Pandemic shakes CDs, but vinyl remains steady:
Physical music sales’ market share continues to shrink, its decline slowed in 2020, even though thousands of retail stores were shuttered early on in the pandemic; and then when re-opened, many had to limit the number of shoppers inside. Amazon also slowed and delayed delivery for product lines like CDs and vinyl so it could focus its vast fulfillment capabilities at what it termed essential items during the start of the pandemic shutdown. Yet in 2020, physical albums only dropped 7.4% to 68 million copies from 73.45 million in 2019 (compared to a 15.5% decline between 2019 and 2018). During the second half of 2020, physical music sales actually grew 4.4% to 41.1 million copies compared to the same period the year before.
Vinyl sales continue to defy expectations, growing 46.2% in 2020 to 27.54 million copies from 18.84 million in the prior year. Harry Styles‘ Fine Line was the best selling vinyl title in 2020, moving nearly 232,000 copies. For the second year in a row, Billie Eilish’s When we Fall Asleep Where Do We Go? was the second best selling vinyl album, moving nearly 196,000 copies in 2020 (up from the 176,000 it sold in 2019).
The CD format, meanwhile, was probably hurt the most by the economic downturn, scanning just 40.1 million copies in 2020 — a 26% decline, from the 54.2 million copies sold in 2019. Before the pandemic struck, the CD format had seen a dramatically slower decline: as of March 12, 2020, the format was only down 8.2% compared to the prior year.

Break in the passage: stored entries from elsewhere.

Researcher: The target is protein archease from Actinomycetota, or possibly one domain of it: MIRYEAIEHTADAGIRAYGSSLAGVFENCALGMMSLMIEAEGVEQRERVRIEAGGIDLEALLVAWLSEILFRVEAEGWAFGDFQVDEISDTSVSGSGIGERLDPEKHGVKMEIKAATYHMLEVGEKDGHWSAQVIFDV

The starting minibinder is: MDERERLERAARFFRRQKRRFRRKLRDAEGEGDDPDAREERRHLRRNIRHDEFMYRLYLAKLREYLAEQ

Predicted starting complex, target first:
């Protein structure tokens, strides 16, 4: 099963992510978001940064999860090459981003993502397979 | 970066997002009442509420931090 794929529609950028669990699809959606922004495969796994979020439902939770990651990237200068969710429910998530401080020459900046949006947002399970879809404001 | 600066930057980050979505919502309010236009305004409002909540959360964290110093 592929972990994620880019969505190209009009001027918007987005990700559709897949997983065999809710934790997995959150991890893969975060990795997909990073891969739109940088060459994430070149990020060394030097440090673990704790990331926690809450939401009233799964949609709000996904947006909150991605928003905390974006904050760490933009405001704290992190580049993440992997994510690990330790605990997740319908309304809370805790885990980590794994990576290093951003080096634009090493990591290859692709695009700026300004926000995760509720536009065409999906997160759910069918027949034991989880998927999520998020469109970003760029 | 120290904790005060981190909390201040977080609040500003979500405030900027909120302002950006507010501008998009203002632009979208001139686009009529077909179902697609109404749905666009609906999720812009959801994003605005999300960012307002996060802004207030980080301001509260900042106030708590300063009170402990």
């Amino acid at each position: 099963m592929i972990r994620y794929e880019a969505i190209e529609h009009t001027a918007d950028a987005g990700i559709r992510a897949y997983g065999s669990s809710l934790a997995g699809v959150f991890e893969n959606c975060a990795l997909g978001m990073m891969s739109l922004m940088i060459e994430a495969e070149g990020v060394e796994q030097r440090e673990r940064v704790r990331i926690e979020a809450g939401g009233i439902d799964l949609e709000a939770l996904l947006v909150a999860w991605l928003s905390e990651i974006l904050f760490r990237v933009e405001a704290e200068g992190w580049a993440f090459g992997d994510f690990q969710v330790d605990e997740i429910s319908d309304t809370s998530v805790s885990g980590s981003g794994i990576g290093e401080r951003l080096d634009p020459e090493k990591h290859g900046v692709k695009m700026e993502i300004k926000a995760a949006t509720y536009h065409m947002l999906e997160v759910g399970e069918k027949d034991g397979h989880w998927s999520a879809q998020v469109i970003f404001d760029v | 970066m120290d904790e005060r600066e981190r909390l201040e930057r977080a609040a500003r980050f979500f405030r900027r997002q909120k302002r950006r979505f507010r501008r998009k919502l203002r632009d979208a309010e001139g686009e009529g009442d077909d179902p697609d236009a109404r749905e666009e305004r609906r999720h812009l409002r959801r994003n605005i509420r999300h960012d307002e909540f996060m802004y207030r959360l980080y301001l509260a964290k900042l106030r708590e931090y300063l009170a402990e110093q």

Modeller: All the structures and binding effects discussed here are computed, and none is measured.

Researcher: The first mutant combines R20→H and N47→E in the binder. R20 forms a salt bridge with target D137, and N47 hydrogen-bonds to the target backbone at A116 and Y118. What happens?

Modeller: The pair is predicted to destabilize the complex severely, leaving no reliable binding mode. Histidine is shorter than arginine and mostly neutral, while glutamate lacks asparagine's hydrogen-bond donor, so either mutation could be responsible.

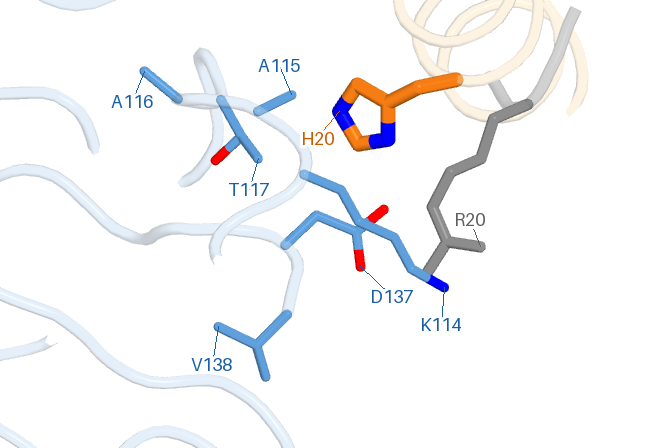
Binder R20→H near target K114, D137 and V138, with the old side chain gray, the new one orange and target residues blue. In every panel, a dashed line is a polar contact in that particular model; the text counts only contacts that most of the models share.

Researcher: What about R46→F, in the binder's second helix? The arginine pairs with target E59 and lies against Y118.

Downloads of digital albums — which received a boost during the second quarter when brick and mortar stores where closed — totaled 32.4 million copies. That represents a slowing decline from the 39.3 million copies downloaded in 2019, down just 12.5%. Digital tracks sales fell more drastically, dropping 22.3% to 233.74 million downloads from 2019’s total of 301.1 million downloads. BTS‘ “Dynamite” was the top digital song with 1.26 million copies downloaded in 2020. That’s more than twice as many as the No. 2 digital song, The Weeknd’s “Lights,” at 580,000 downloads.